Tongue Feature Extraction and Research of Fusion Classification
|School||Harbin Institute of Technology|
|Course||Computer Science and Technology|
|Keywords||tongue diagnosis information fusion sublingual vein mathematical morphology AdaBoost|
Tongue diagnosis is one of the most valuable, popular and widely applied diagnostic methods of Traditional Chinese Medicine. The research of“Automation of TCM Tongue Diagnosis”has great significance to the whole society.From the information fusion point of view, in application to the principle of Feature Layer Fusion, this dissertation designs an AdaBoost classifier based on CART, combines the features of tongue images obtained by using different methods into one vector, let the vector be the input of classifier, chooses the feature during the train process and get the result finally. The whole process can be divided into two parts: feature extraction and classifier design and realization. Technology of information fusion, image processing, pattern classifier and so on are applied.Information extraction can be divided into two parts: lingual information extraction and sublingual information extraction. In the former part, the color and texture features of tongue surface are extracted. In order to get the most comprehensive information, color feature is described and extracted in RGB, XYZ, CIE-Lab and CIE-LUV color space and texture feature is quantized by applying both Gabor wavelet and Gray level co-occurrence matrix.
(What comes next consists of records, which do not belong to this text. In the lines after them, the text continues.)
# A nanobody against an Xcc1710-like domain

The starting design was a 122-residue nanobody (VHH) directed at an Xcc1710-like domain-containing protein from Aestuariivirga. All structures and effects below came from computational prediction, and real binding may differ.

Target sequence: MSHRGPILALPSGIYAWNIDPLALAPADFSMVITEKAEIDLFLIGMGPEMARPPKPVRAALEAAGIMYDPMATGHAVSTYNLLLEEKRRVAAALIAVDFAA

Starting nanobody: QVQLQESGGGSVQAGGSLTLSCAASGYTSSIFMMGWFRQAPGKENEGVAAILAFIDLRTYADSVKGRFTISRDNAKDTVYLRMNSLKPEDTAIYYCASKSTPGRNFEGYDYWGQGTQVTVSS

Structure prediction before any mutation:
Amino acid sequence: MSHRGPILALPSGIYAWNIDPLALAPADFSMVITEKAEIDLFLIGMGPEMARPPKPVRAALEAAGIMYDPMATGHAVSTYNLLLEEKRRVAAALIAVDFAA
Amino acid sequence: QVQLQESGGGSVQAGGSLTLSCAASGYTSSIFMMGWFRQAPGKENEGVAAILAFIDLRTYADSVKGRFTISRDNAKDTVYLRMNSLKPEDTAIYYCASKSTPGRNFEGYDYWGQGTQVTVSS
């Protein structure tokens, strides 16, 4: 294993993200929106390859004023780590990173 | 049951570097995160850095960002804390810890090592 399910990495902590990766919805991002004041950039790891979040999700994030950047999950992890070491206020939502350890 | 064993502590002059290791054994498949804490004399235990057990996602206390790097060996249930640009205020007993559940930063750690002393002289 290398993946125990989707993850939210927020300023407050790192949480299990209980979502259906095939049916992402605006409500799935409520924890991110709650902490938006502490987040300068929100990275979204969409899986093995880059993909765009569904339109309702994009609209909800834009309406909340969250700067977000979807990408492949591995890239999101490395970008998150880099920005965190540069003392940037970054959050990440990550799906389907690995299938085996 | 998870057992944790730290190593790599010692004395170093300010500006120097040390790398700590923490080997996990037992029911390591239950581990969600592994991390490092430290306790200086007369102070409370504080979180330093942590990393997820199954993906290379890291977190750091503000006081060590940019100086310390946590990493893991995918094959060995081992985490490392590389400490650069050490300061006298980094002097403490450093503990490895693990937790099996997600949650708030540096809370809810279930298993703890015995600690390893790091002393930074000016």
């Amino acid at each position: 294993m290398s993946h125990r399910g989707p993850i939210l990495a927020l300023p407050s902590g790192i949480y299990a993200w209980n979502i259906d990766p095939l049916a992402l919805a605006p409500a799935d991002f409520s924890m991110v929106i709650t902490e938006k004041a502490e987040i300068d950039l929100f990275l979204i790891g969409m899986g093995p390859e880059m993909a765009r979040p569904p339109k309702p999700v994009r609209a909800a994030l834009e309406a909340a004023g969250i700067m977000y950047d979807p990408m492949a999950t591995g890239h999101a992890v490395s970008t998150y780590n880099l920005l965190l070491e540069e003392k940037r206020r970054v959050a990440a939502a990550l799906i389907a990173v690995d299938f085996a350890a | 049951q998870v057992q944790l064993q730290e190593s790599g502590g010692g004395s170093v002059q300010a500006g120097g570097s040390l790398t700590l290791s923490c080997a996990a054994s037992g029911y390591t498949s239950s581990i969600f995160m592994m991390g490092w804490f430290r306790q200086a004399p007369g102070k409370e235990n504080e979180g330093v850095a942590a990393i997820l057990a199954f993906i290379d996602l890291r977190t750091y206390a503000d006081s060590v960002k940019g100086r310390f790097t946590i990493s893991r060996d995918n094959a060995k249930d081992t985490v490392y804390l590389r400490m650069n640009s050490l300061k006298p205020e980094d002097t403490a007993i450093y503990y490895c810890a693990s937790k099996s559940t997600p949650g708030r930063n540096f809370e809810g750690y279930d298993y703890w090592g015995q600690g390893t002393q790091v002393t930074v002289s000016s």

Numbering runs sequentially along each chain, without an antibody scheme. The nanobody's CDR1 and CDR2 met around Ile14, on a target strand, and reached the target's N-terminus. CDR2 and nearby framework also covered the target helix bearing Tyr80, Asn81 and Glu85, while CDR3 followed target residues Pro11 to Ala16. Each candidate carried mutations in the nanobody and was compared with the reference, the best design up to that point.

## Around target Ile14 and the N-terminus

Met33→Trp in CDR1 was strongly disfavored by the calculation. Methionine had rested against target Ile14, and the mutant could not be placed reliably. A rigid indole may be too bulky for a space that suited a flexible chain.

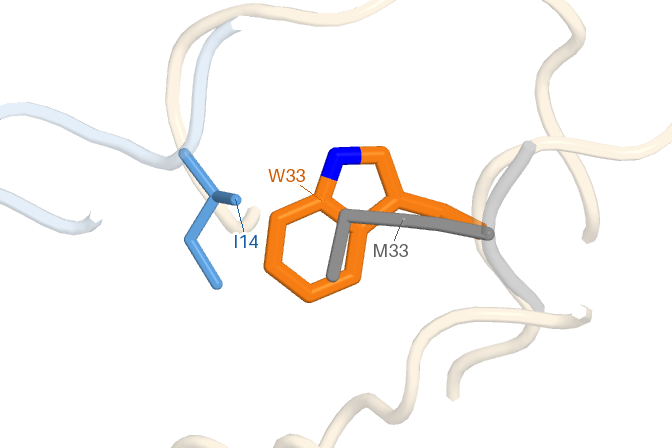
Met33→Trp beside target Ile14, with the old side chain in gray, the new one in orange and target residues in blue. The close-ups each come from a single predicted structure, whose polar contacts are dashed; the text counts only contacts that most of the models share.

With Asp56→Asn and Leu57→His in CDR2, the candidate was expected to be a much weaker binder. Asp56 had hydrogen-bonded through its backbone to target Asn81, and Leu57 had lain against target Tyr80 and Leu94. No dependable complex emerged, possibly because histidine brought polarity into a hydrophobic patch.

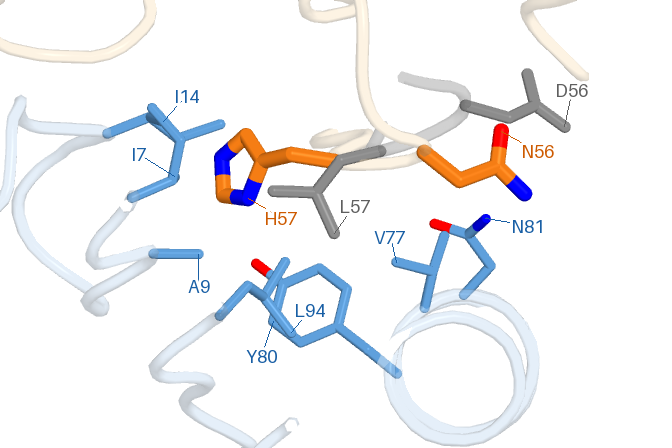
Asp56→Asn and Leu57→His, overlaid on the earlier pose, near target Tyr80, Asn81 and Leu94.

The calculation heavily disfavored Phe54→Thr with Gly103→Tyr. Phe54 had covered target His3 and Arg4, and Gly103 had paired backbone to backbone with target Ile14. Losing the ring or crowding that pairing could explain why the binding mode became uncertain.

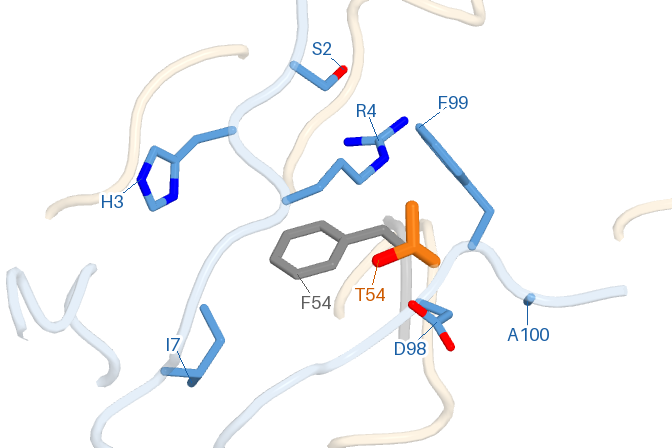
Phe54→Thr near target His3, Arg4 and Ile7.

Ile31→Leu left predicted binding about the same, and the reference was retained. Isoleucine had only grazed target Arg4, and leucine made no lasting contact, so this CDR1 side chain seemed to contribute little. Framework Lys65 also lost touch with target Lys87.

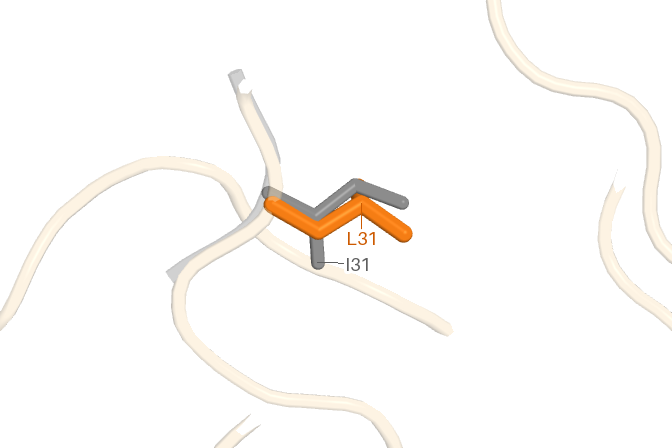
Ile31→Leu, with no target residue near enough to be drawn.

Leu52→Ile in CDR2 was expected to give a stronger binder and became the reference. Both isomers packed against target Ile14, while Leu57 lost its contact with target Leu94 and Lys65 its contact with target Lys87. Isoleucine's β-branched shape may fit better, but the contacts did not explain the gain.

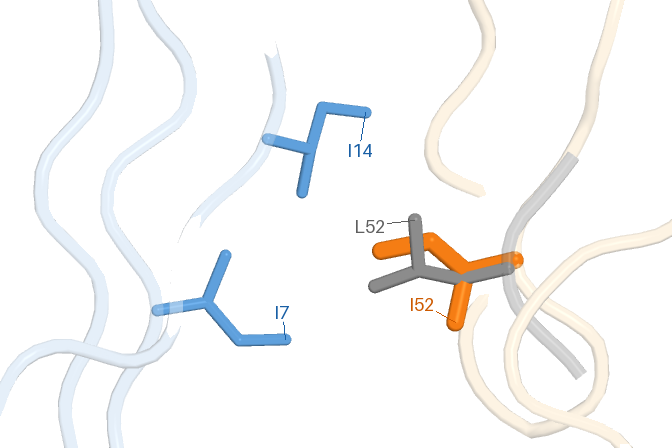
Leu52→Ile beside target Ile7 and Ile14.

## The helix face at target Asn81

For the part of sublingual information extraction, this dissertation firstly takes the sublingual vein from the near infrared sublingual images in to consideration. Apply mathematical morphology methods such as watershed, dynamic thresholding and iterative erosion with variable structure to acquire the entire contour of the sublingual region, remove the glisten points and other noises, complete the binarization of the obtained effective sublingual region, and further confirm the candidate sublingual veins regions. Finally, region growing is iteratively performed to trace the contour of sublingual veins.The AdaBoost algorithm based on CART decision tree is designed as the classifier in this dissertation. Color and texture features are taken as the input data and the judgment of whether the image under consideration taken from a healthy or an unhealthy person is given as the final result. Moreover, analysis and testing on the feature selection ability of AdaBoost are implemented, and the experimental results prove that the designed AdaBoost possesses great performance on feature selection. The final experimental result shows that the algorithm can obtain a favorable effect on classification.